In other words the tri-monzo is:

[[[c123 c124 c125 c126 c134 c135 c136 c145 c146 c156 c234 c235 c236
c245 c246 c256 c345 c346 c356 c456>>>

and we find Ceiling(g/2) = Ceiling(3/2) = Ceiling(1.5) = 2. So we add
2 to the sum of the digits in each case, which of course is the same
as adding zero, since all we care about is whether the result is odd
or even. In fact we don't even have to add them up. We can just count
how many are odd, and if this count is itself odd, then we negate.
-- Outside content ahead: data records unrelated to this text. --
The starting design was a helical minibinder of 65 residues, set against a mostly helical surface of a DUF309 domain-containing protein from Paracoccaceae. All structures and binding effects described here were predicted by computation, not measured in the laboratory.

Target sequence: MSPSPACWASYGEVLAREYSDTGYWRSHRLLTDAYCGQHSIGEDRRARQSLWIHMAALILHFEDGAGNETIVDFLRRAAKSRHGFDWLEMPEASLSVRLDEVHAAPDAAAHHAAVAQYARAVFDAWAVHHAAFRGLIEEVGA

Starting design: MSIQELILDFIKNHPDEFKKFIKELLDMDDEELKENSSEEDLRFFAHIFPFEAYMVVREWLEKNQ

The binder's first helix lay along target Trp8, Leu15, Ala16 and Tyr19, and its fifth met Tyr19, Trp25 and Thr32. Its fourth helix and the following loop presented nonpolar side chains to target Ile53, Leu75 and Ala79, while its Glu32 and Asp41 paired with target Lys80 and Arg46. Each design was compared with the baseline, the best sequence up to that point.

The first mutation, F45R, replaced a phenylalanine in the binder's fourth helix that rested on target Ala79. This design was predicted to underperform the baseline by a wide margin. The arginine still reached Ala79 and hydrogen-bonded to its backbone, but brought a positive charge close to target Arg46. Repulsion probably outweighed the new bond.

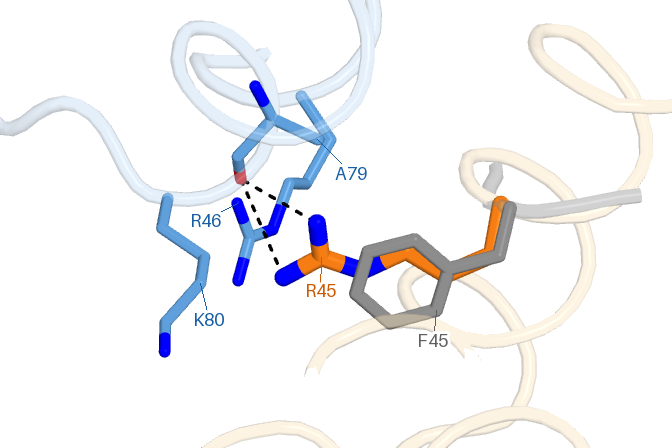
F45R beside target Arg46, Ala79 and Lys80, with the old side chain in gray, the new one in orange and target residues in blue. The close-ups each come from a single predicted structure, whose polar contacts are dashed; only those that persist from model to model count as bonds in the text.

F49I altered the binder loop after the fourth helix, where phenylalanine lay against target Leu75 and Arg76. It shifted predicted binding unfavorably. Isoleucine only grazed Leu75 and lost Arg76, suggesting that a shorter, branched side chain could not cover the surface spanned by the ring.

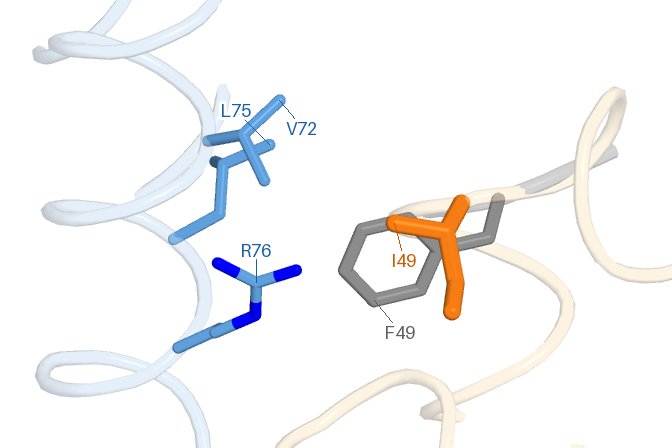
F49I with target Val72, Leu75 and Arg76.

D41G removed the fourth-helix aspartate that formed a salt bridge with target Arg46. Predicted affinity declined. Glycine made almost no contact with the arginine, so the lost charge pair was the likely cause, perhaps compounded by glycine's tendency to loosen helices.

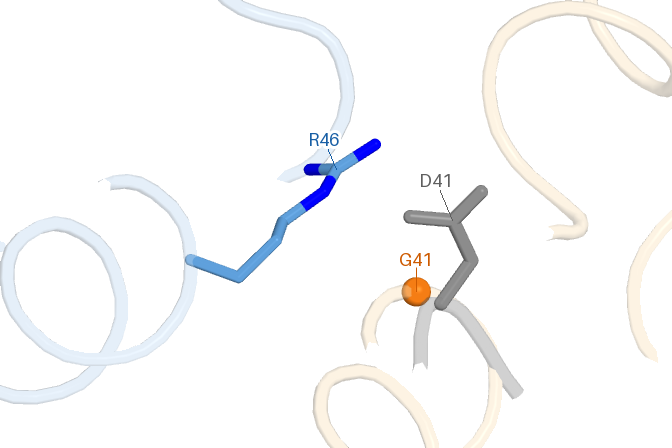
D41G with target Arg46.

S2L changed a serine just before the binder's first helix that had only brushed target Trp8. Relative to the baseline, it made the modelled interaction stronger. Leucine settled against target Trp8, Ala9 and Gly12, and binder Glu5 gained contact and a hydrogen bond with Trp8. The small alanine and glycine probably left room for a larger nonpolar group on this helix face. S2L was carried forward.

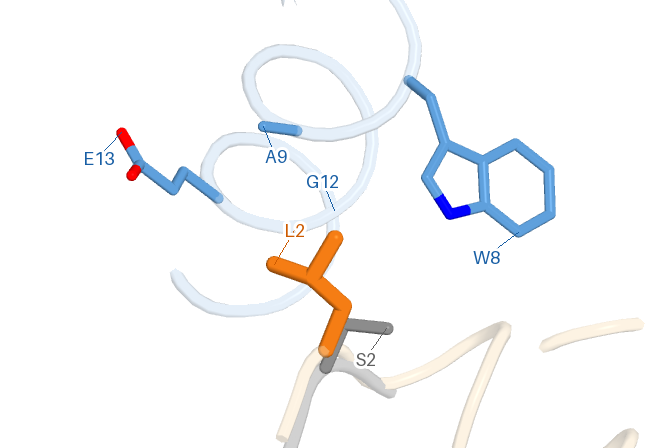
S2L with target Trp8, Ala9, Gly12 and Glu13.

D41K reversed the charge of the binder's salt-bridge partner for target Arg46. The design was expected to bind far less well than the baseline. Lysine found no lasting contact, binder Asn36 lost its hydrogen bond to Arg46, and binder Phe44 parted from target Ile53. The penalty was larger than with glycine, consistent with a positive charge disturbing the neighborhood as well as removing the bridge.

So we negate all those coefficients with an odd number of odd digits
(in their compound index), and we reverse their order, to get the tri-map:

[[[-c456 c356 -c346 c345 -c256 c246 -c245 -c236 c235 -c234 c156 -c146
c145 c136 -c135 c134 -c126 c125 -c124 c123>>>

>
> Now for the compliment of a 4-monzo, which is a 6*5*4*3/24 = 15
> dimensional object again
>
> [[[[c1 c2 c3 c4 c5 c6 c7 c8 c9 c10 c11 c12 c13 c14 c15>>>>
>
> The combinations of [1,2,3,4,5,6] taken four at a time in order are
>
> [[1, 2, 3, 4], [1, 2, 3, 5], [1, 2, 3, 6], [1, 2, 4, 5], [1, 2, 4, 6],
> [1, 2, 5, 6], [1, 3, 4, 5], [1, 3, 4, 6], [1, 3, 5, 6], [1, 4, 5, 6],
> [2, 3, 4, 5], [2, 3, 4, 6], [2, 3, 5, 6], [2, 4, 5, 6], [3, 4, 5, 6]]
>
> Even and odd for this gives
>
> [1, -1, 1, 1, -1, 1, -1, 1, -1, 1, 1, -1, 1, -1, 1]
>
> m=4, and 4*5/2 = 10, an even number, so we don't change sign but as
> always do reverse the order
>
> [1, -1, 1, -1, 1, 1, -1, 1, -1, 1, -1, 1, 1, -1, 1]
>
> Taking these signs with descending coefficients gives
>
> <<c15 -c14 c13 -c12 c11 c10 -c9 c8 -c7 c6 -c5 c4 c3 -c2 c1]]
>
> as the compliment.

Take the 4-monzo
[[[[c1234 c1235 c1236 c1245 c1246 c1256 c1345 c1346 c1356 c1456 c2345
c2346 c2356 c2456 c3456>>>>

Ceiling(g/2) = Ceiling(4/2) = 2 which is even, so we don't need to add
anything more to our count of the odd digits in each index, and the
complement of the above 4-monzo is the following bi-map:

<<c3456 -c2456 c2356 -c2346 c2345 c1456 -c1356 c1346 -c1345 c1256
-c1246 c1245 c1236 -c1235 c1234]]

It should be mentioned that taking the complement of the complement
doesn't always give you back what you started with, sometimes it's the
negative of what you started with. So in those cases it's analogous to
multiplying by i (the square root of -1). This depends on the
dimension and the grade. But taking the complement four-times always
gives you back exactly what you started with.